Adsorption of a series of primary substituted hydrocarbons (RX; C18H37PO(OH)2 (ODPA), C17H35COOH, C18H37OH, C18H37NH2, and C18H37SH) onto solid gallium substrates with and without UV/ozone treatment was studied using contact angle goniometry, spectroscopic ellipsometry, and cyclic voltammetry (CV). UV/ozone treatment offered a hydrophilic surface (water contact angle (θ(water)) less than 10°), reflecting the formation of a surface oxide layer with the maximum thickness of ca. 1 nm and possibly the removal of surface contaminants. Upon immersion in a toluene solution of a RX, θ(water) increased due to adsorption of the RX onto gallium substrates. In particular, UV/ozone-treated gallium substrates (UV-Ga) immersed in an ODPA solution exhibited θ(water) close to 105°. The ellipsometric thickness of the adsorbed ODPA layer was ca. 2.4 nm, and CV data measured in an acetonitrile solution showed significant inhibition of redox reaction on the substrate surface. These results indicate the formation of a densely packed ODPA monolayer on UV-Ga. The coverage of a C17H35COOH layer adsorbed onto UV-Ga was lower, as shown by smaller θ(water) (ca. 99°), smaller ellipsometric thickness (ca. 1.3 nm), and smaller electrode reaction inhibition. Adsorption of the other RX onto UV-Ga was weaker, as indicated by smaller θ(water) (82°-92°).
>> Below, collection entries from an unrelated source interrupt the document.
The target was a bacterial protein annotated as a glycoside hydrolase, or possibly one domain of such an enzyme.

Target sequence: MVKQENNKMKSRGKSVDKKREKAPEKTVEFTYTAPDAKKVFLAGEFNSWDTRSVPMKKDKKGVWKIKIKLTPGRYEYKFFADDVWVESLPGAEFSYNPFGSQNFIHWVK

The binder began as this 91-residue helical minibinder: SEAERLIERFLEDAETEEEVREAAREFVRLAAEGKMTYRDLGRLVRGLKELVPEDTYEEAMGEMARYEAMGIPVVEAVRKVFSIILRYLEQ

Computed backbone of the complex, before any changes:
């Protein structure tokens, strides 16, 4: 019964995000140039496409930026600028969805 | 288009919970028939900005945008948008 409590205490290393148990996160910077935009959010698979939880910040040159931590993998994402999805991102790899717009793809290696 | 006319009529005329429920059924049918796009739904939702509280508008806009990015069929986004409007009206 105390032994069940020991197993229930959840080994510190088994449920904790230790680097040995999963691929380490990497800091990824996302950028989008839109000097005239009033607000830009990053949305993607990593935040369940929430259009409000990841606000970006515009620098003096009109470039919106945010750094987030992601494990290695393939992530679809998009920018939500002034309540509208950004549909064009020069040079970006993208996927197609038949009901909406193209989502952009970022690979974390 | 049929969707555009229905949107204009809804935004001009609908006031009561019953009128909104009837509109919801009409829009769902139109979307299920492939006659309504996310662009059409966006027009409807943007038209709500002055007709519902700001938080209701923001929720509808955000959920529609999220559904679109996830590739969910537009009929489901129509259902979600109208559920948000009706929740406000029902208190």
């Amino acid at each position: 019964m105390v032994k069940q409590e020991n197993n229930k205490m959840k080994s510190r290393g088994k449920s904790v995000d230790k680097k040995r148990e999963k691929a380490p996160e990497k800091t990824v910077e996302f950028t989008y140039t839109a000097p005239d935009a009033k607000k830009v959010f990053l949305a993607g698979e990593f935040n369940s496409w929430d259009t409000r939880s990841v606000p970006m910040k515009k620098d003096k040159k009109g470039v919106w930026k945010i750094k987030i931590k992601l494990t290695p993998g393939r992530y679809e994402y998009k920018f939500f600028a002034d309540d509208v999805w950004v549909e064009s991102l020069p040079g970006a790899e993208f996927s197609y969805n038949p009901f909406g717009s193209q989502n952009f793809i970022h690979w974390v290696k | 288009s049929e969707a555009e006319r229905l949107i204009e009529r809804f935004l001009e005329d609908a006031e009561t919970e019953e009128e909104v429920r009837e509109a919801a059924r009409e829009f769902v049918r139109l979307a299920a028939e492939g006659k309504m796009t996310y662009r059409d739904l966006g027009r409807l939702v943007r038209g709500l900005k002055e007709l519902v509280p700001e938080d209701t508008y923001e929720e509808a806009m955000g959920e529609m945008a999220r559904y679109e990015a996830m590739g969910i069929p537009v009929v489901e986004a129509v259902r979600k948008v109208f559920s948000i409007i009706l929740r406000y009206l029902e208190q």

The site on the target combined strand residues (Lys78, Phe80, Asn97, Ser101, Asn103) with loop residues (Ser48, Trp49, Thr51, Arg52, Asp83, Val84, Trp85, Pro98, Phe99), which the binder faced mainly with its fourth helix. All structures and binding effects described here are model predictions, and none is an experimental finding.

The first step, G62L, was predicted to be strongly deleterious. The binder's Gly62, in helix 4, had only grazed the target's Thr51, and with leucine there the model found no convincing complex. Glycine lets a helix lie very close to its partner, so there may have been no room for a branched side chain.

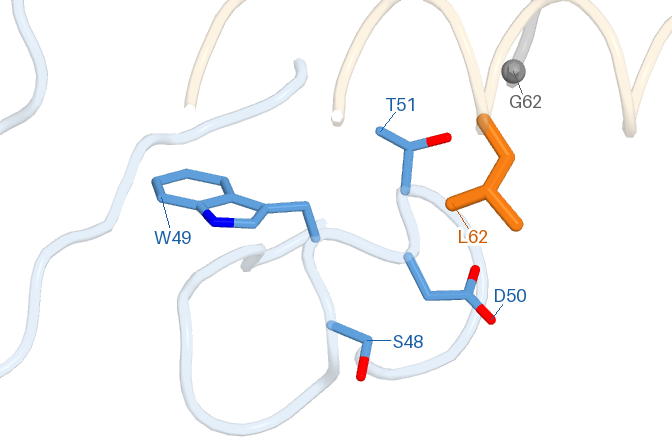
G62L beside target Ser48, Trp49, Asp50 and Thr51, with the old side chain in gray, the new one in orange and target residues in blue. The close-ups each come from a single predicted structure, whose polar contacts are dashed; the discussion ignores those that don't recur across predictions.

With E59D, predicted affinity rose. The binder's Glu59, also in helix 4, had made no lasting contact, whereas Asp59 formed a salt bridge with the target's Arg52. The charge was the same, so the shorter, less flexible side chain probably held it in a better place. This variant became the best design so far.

ODPA did not strongly adsorb onto UV-untreated gallium substrates, suggesting that the ODPA adsorption mainly originates from hydrogen bond interaction of a phosphonate group with surface oxide. These results will provide a means for controlling the surface properties of oxide-coated gallium that play an essential role in monolayer conductivity measurements and electroanalytical applications.